Since then, he’s used that confidence to progress and post a top-10 NCAA Division I mark in the mile during this year’s indoor track season.

This season, Villarreal plans on becoming a Pac-12  Champion. 

“Last year I got fifth, but they are very strategic races, as in they usually come down to a sprint. Anyone can take the finish it really just depends on who has the best positioning,” Villarreal said. 

Villarreal said he plans on using the lessons that he has learned during his time at Arizona, including when he was injured, to continue to succeed. He says that his redshirt season taught him to mentally and physically prepare for his races. 

“I got to see how it all felt before actually competing, so it made me aware of the work that I needed to put in,in order to be successful,” Villarreal said.

Athletes don’t tend to reveal their flaws, but Villarreal notes that it’s important to work on his weaknesses. He admits that he’s struggled to maintain his speed in the middle portion of his races ever since high school. It’s an aspect of his craft that he continues to work on, because he knows that it is the key capable of unlocking his full potential. 
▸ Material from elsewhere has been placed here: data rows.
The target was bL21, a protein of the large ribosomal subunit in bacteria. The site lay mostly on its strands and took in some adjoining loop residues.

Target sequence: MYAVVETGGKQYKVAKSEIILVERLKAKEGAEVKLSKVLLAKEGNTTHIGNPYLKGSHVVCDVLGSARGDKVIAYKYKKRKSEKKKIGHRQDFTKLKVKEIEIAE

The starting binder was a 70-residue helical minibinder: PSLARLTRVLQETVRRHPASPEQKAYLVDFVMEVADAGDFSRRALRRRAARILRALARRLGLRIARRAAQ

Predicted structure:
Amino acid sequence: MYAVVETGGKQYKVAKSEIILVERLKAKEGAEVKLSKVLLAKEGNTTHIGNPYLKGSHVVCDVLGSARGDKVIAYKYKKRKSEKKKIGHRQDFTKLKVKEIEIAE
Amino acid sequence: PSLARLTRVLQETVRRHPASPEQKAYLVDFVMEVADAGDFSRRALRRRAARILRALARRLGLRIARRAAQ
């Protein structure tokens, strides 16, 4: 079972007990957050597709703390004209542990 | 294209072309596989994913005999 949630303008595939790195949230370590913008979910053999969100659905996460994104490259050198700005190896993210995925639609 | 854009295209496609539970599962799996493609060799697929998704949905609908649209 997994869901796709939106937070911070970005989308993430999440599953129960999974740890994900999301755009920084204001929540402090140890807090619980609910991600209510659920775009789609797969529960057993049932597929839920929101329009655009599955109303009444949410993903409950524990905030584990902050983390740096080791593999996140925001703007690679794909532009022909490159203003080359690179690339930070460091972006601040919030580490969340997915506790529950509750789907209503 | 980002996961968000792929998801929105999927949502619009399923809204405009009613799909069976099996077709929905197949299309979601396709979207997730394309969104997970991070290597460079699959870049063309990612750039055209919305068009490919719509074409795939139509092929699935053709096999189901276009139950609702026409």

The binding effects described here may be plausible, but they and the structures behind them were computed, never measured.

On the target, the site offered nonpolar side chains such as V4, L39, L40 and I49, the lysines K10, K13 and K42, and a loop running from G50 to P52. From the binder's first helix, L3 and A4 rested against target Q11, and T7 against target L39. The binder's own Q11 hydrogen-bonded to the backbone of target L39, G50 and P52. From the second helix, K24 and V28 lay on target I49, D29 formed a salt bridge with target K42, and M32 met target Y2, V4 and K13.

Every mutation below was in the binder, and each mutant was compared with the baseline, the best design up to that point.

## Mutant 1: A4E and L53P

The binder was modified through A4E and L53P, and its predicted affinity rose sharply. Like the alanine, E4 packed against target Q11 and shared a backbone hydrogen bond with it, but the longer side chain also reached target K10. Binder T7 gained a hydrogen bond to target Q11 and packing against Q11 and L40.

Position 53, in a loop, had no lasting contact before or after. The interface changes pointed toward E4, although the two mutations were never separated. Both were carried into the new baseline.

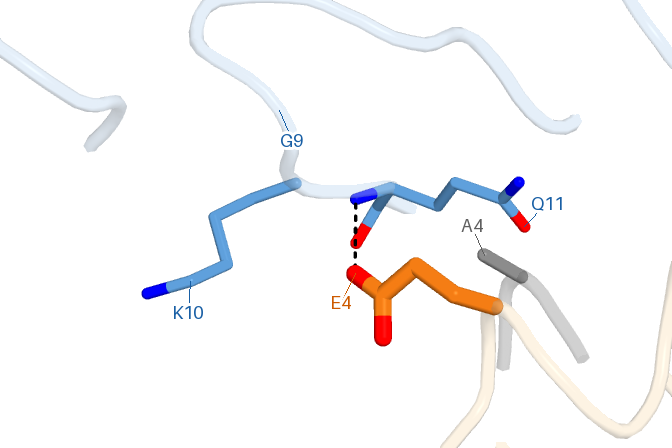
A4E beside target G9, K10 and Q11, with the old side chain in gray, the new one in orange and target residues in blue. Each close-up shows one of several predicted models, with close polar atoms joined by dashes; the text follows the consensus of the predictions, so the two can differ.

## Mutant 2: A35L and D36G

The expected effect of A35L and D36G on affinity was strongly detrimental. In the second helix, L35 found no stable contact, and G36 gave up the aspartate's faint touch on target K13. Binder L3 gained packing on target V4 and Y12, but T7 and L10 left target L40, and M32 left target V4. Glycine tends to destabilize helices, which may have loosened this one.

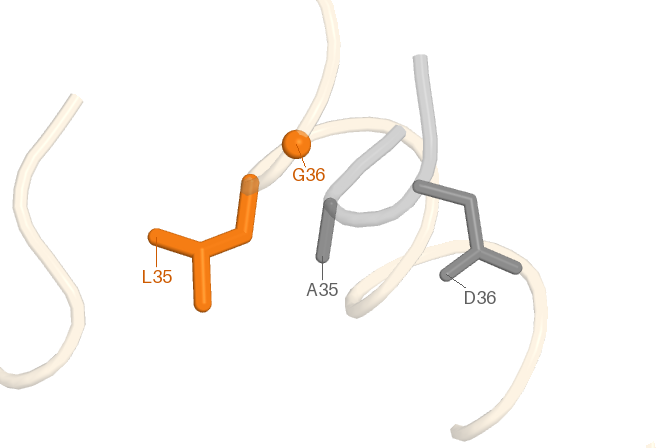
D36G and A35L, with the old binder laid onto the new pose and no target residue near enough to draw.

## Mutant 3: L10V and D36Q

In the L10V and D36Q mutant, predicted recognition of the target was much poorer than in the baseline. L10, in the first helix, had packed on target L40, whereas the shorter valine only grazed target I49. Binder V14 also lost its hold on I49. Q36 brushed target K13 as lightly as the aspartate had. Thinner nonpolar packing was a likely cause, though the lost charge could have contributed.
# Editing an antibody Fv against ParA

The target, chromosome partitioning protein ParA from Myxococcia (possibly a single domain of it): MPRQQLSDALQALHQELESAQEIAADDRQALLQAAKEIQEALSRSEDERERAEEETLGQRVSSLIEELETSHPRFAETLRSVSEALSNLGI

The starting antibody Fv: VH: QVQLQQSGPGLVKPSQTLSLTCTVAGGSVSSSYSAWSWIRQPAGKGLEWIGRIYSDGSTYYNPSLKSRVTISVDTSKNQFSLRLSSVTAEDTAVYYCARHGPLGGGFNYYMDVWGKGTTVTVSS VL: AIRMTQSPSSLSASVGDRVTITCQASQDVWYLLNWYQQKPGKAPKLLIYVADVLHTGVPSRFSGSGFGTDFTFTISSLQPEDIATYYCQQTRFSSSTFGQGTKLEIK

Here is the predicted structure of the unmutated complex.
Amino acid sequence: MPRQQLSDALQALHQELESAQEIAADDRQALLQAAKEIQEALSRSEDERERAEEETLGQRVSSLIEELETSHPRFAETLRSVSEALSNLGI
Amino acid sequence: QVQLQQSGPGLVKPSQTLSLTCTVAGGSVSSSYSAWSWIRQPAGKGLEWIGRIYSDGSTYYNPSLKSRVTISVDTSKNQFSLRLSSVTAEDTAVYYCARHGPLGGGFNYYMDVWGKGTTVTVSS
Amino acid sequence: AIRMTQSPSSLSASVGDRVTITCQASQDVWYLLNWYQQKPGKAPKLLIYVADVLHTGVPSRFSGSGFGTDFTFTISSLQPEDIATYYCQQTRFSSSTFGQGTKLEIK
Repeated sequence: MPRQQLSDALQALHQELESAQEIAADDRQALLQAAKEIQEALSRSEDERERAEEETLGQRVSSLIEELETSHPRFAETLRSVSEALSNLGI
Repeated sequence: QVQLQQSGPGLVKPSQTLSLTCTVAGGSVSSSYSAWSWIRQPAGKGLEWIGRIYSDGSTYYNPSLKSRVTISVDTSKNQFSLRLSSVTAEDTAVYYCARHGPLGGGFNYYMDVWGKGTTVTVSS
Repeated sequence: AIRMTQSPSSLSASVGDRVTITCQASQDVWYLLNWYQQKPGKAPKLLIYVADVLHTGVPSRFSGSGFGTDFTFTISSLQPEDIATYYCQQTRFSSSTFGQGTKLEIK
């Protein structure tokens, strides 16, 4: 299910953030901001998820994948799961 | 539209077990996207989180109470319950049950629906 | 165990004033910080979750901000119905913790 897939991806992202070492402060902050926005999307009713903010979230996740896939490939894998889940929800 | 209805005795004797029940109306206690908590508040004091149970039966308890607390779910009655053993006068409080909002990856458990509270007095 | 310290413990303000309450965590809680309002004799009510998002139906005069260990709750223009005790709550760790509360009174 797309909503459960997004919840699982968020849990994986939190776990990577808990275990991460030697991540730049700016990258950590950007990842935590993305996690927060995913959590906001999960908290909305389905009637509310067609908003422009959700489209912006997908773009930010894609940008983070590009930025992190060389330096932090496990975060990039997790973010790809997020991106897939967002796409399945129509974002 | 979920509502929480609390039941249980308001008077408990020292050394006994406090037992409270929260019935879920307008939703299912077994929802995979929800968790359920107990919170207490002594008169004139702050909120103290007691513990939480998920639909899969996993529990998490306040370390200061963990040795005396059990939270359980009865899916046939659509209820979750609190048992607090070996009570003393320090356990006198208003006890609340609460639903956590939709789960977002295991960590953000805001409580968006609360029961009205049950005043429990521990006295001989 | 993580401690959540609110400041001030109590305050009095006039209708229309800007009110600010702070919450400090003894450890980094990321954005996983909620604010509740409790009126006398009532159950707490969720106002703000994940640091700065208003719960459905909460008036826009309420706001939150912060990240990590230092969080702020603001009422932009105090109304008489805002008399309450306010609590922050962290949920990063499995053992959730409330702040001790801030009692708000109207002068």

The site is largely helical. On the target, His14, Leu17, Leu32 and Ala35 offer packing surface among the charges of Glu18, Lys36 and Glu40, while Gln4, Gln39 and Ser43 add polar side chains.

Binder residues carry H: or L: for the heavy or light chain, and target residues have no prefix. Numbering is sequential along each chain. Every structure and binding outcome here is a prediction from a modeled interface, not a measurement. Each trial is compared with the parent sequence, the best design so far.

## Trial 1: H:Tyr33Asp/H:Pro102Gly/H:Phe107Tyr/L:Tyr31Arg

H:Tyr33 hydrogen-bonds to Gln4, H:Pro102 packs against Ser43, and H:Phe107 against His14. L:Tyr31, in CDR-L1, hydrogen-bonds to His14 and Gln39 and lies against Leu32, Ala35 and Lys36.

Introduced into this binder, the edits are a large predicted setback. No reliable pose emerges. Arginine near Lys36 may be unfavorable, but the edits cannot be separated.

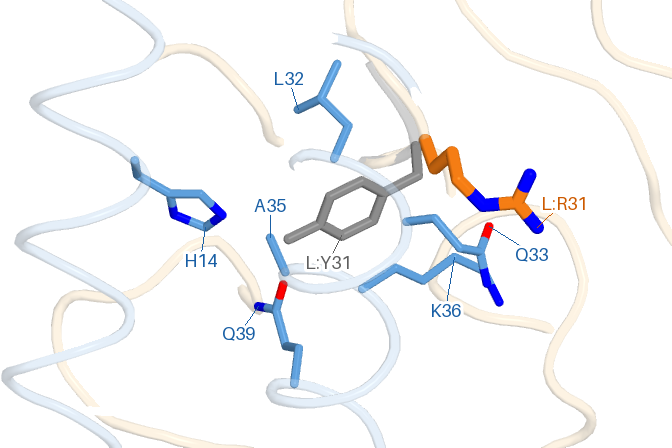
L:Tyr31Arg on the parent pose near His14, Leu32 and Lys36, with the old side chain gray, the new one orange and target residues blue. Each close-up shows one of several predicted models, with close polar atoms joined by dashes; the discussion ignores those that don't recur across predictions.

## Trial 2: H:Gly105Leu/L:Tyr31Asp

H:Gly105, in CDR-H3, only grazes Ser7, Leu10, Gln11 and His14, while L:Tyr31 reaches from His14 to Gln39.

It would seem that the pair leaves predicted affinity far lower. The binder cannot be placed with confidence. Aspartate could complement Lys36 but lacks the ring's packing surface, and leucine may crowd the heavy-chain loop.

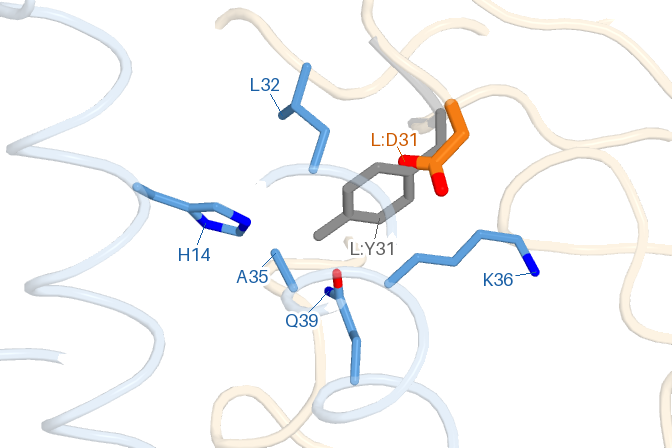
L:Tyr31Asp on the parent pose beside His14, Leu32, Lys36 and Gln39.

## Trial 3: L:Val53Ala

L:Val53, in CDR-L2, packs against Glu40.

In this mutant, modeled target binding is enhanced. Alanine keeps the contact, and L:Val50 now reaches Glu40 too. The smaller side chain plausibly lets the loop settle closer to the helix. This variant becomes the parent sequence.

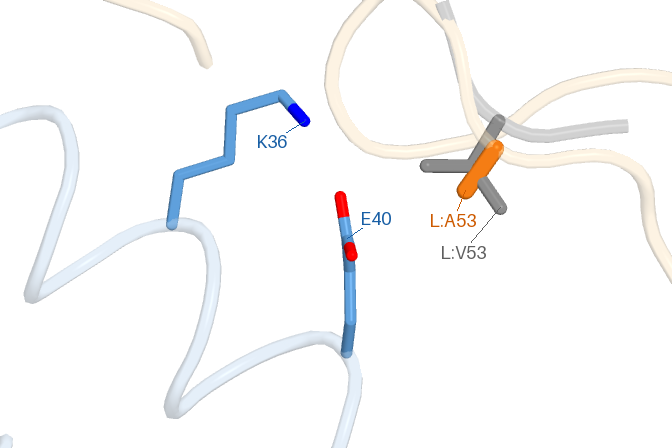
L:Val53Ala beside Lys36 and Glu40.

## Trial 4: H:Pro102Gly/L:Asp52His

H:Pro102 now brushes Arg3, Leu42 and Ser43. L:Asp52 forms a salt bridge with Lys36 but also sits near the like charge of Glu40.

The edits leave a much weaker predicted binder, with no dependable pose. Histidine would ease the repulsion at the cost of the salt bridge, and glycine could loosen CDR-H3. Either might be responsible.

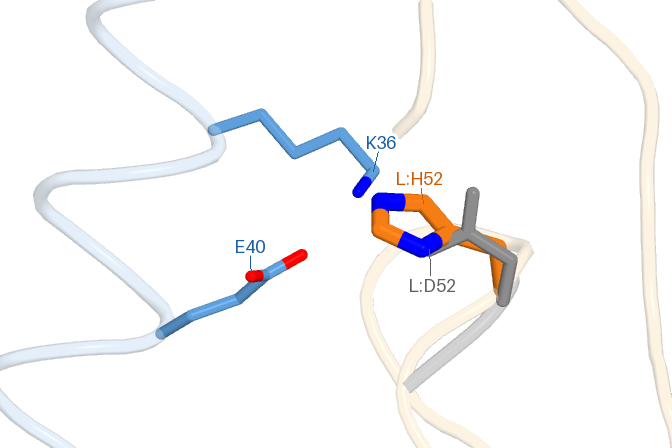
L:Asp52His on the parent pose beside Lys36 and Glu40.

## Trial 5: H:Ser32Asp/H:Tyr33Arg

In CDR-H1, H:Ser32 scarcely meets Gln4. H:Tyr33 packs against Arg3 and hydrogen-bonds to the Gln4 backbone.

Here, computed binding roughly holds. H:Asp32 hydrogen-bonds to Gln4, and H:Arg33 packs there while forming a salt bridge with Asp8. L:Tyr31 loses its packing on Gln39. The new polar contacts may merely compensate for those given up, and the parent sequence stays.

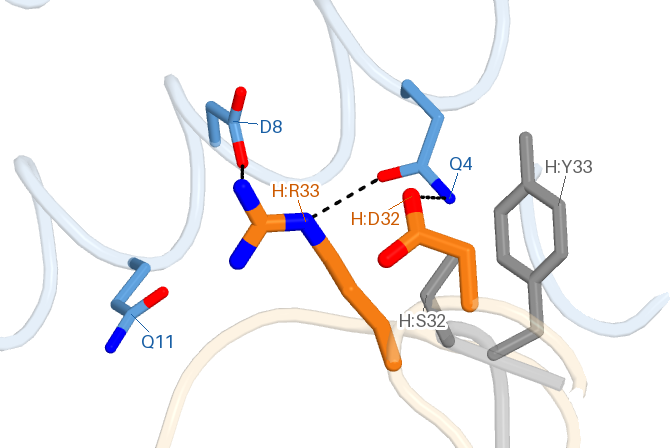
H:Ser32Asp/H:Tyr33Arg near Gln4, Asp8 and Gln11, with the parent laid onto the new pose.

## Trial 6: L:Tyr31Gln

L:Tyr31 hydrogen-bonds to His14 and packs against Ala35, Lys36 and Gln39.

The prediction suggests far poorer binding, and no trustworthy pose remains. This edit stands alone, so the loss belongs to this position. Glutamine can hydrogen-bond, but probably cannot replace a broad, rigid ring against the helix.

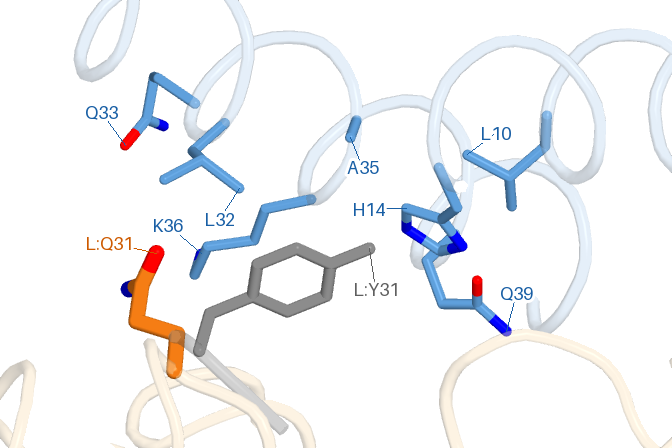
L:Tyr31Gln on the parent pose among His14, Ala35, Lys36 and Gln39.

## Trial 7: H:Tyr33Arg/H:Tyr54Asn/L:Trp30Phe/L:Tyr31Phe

“Rather than drifting back, and trying to kick and close the gap at the last second I need to stay within about five meters to keep the front of the pack in my sights,” Villarreal said.

Improving his endurance in the middle of the race will allow Villarreal to save his energy at the end. Instead of running out of gas on the final straightaway, Villarreal’s kick should become the final blow to his competitors on his way to victory.

On Jan. 27 , Villarreal placed fifth at the University of Washington Invitational with a PR in the mile, clocking in at 3:59.65 . He ran even faster this past weekend in Seattle at the Washington Husky Classic  – placing 3rd overall with a time of 3:57.64 . 

At the end of the day, Villarreal has plenty of motivation to keep moving forward. He’s one of the first members of his family to compete in Division I Athletics. He has two younger siblings who aspire to do big things both athletically and academically, and he has family still living in Mexico who he wants to make proud. Most importantly, Villarreal loves to race – it’s his lifestyle. 

“There’s nothing that feels better than knowing you had a great race. You feel on top of the world,” Villarreal said.